EXERCISE GOAL:
The answer should be one number, the count of lines in the data with "near".
BEGIN EXTRACTED DATA
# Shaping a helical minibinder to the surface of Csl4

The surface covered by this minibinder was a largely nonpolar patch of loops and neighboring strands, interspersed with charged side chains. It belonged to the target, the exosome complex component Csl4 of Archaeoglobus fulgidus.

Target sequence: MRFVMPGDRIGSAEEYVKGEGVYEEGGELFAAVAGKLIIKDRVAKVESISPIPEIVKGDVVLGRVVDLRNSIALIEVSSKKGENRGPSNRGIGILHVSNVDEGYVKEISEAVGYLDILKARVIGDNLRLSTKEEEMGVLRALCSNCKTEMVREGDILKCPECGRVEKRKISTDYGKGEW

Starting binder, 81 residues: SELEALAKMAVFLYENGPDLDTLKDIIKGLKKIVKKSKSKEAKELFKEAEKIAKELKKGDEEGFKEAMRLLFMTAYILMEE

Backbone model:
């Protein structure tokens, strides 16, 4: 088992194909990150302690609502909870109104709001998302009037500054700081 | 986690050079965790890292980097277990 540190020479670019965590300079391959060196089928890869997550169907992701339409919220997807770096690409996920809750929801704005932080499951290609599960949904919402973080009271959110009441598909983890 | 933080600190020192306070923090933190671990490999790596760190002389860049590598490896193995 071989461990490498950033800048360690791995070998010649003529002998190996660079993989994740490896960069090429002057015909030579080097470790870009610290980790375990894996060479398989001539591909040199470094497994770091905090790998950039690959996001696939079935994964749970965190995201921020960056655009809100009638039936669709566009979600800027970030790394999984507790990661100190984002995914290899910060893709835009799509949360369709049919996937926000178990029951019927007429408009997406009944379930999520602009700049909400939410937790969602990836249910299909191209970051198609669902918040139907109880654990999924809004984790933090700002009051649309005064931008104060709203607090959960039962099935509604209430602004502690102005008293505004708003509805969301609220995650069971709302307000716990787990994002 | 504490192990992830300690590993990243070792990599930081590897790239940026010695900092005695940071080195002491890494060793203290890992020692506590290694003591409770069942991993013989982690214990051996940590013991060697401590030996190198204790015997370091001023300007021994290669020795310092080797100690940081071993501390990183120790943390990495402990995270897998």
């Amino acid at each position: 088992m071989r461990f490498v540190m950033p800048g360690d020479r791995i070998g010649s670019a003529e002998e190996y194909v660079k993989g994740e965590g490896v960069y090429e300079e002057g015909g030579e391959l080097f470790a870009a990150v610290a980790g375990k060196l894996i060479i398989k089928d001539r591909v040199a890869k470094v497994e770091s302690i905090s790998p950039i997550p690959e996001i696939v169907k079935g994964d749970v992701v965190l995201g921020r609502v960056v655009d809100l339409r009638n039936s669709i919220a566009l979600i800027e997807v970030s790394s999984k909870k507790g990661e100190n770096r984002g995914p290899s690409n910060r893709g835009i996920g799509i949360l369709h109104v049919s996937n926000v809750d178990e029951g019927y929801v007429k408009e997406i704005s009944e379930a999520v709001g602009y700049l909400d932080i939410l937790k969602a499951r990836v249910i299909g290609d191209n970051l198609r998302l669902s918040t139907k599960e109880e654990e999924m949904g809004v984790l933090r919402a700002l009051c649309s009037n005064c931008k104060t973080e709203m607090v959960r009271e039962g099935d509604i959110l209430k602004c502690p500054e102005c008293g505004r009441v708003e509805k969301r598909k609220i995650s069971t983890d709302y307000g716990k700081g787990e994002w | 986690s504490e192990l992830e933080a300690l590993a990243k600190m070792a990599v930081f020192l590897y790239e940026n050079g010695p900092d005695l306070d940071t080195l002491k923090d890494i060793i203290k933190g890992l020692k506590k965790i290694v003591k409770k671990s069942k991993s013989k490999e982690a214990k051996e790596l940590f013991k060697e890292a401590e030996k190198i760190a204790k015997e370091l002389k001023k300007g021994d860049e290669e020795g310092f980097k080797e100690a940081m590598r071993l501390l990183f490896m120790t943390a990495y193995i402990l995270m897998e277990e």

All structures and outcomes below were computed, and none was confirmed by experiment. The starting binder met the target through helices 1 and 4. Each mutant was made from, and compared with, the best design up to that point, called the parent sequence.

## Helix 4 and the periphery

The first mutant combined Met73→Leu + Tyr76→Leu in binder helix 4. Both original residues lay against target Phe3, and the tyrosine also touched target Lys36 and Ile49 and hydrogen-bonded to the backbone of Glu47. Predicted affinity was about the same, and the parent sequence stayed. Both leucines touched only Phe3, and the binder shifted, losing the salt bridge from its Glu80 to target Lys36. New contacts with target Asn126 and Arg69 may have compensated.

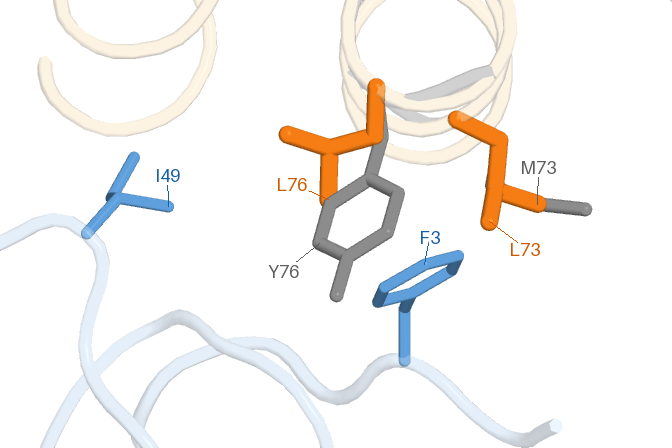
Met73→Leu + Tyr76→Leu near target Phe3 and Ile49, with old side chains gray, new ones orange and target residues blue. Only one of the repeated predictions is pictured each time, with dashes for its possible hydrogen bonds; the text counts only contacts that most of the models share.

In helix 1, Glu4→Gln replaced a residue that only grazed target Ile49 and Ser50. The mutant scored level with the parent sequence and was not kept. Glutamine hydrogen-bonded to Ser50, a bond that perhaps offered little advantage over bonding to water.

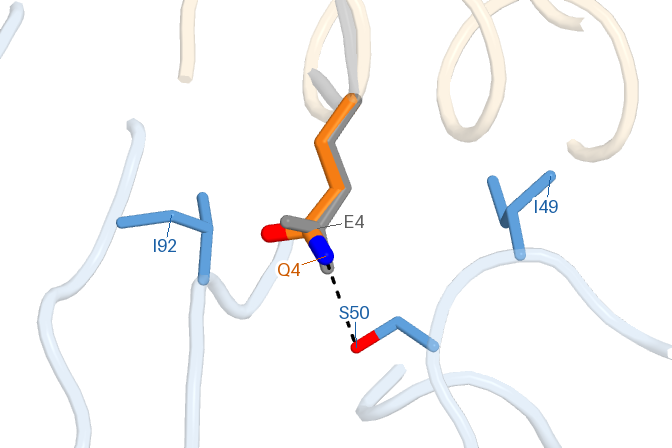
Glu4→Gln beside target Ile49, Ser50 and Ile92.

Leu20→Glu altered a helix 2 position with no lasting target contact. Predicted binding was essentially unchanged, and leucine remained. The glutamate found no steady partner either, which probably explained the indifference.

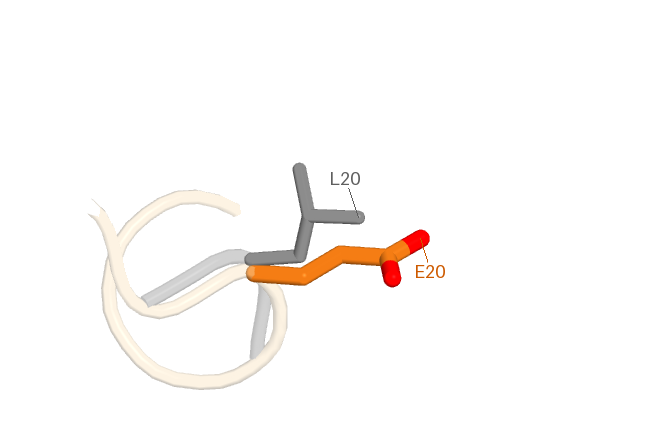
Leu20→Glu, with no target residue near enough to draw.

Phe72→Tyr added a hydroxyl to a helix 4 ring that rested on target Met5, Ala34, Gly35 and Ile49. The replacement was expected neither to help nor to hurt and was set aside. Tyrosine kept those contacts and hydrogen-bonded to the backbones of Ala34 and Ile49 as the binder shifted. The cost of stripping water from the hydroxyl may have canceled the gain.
END EXTRACTED DATA
OUTPUT OF THE EXERCISE:
2